#### TASK OBJECTIVE
Only the lines holding "bonds" are wanted. Copy every one from the records below.

#### EXERCISE INPUTS

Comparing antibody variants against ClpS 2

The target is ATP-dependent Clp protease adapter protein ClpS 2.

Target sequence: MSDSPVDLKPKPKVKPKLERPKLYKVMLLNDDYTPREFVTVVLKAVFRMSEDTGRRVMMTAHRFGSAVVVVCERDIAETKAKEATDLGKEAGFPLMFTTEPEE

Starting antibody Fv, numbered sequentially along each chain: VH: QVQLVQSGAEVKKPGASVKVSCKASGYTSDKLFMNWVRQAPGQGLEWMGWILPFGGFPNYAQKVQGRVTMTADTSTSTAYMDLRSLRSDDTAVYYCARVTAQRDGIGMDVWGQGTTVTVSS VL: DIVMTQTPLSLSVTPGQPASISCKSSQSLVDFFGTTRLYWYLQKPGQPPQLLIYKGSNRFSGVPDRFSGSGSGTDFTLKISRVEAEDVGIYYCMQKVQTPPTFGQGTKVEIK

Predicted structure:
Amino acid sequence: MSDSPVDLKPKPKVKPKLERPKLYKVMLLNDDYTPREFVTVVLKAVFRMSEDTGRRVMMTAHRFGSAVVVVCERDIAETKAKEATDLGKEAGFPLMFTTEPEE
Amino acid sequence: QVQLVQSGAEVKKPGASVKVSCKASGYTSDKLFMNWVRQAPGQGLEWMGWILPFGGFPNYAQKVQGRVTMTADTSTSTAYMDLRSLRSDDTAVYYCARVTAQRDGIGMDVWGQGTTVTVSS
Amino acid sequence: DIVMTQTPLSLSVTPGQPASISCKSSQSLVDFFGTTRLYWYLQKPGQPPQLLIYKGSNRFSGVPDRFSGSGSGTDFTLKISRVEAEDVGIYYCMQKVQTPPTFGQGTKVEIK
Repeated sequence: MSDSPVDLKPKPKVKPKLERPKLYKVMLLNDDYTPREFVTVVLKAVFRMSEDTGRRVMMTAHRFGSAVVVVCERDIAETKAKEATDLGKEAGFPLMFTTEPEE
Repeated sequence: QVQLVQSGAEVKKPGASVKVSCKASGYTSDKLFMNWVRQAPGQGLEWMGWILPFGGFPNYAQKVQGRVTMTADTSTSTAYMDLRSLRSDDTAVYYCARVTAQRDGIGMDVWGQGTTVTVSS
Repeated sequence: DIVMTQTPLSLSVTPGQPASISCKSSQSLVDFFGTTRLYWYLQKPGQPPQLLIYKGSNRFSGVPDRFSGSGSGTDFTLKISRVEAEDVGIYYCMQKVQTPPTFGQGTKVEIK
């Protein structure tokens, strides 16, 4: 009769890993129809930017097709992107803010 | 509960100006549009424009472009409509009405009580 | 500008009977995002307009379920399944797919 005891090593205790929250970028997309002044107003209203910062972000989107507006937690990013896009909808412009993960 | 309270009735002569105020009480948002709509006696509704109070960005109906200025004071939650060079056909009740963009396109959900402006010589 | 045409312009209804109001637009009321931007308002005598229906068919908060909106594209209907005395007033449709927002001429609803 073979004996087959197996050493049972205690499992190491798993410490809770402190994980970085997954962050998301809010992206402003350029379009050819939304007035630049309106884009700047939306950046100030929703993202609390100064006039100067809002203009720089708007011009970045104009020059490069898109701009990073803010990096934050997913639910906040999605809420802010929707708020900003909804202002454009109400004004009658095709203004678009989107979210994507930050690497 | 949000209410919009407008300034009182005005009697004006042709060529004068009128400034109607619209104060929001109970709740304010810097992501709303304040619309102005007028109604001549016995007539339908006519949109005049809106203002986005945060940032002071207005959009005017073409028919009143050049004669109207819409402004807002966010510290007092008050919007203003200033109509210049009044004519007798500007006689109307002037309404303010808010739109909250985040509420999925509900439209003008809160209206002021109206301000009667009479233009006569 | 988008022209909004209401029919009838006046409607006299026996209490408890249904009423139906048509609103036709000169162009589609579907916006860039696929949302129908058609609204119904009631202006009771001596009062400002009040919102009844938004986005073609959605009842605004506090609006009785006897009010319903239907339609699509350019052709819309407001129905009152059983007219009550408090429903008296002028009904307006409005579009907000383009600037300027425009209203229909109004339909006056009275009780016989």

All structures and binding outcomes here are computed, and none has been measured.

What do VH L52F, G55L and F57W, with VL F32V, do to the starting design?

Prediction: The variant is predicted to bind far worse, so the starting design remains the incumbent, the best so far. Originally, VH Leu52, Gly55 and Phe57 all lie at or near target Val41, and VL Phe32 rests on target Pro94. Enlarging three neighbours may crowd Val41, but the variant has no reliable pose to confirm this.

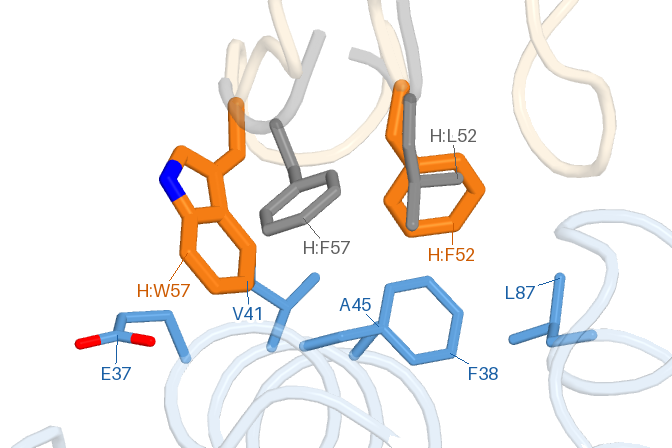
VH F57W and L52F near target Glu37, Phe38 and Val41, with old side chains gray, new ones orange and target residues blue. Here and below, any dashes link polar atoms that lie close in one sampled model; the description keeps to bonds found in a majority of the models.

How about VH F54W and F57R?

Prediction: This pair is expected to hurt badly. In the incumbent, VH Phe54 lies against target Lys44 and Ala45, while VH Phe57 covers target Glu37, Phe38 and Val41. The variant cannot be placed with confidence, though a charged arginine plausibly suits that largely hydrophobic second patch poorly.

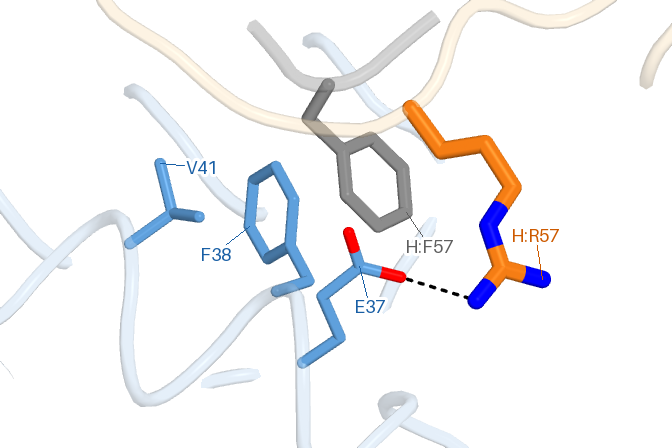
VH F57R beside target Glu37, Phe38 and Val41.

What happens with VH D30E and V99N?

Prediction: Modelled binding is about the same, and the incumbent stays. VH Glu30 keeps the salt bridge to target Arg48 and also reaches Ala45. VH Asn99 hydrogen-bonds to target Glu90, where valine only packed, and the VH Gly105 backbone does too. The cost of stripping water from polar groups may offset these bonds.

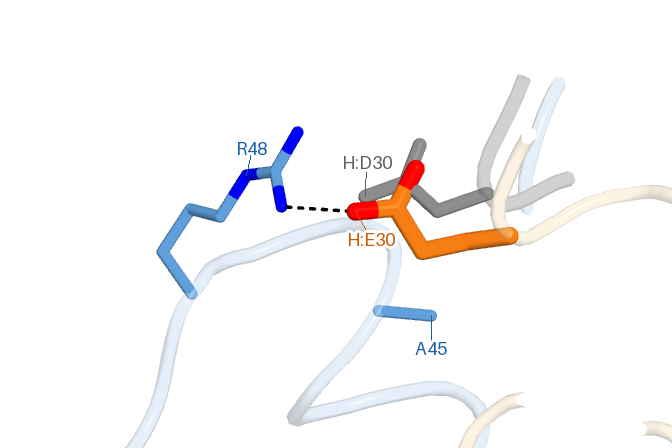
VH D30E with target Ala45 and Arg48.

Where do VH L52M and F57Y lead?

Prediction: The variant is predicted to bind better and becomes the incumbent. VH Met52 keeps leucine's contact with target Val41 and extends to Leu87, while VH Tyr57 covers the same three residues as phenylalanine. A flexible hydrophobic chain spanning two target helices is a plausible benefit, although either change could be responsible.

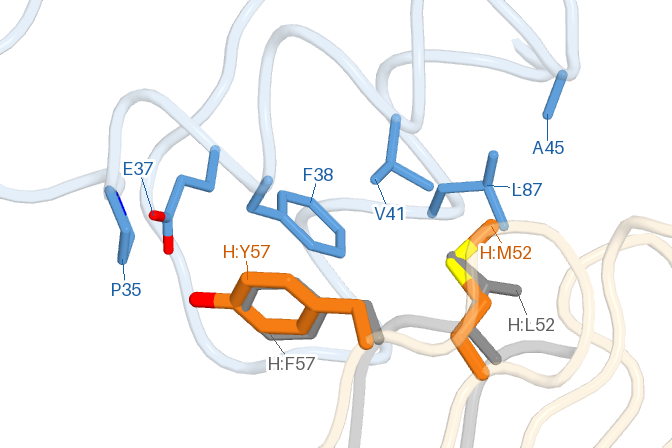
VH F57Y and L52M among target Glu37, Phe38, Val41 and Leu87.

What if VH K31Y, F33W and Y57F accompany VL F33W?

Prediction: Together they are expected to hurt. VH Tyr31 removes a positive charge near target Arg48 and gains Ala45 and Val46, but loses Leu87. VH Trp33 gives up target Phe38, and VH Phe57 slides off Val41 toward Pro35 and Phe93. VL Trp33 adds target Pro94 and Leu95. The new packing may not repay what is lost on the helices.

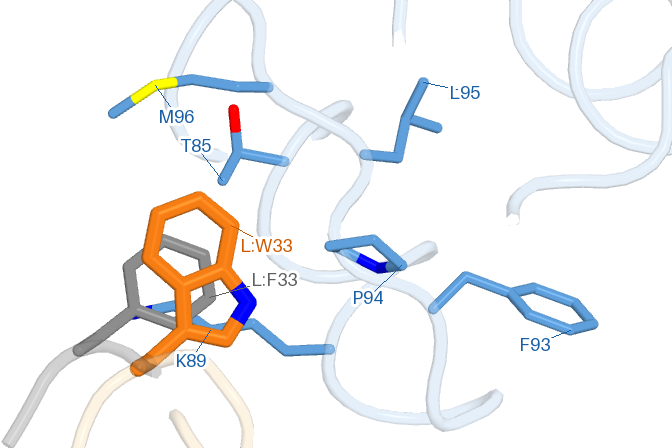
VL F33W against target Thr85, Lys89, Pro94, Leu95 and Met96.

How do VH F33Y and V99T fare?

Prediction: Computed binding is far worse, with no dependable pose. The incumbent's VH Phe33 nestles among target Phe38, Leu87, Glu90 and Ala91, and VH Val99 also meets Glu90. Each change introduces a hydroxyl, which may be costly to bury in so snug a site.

#### ANSWER TO THE EXERCISE
VH F57W and L52F near target Glu37, Phe38 and Val41, with old side chains gray, new ones orange and target residues blue. Here and below, any dashes link polar atoms that lie close in one sampled model; the description keeps to bonds found in a majority of the models.
Prediction: Modelled binding is about the same, and the incumbent stays. VH Glu30 keeps the salt bridge to target Arg48 and also reaches Ala45. VH Asn99 hydrogen-bonds to target Glu90, where valine only packed, and the VH Gly105 backbone does too. The cost of stripping water from polar groups may offset these bonds.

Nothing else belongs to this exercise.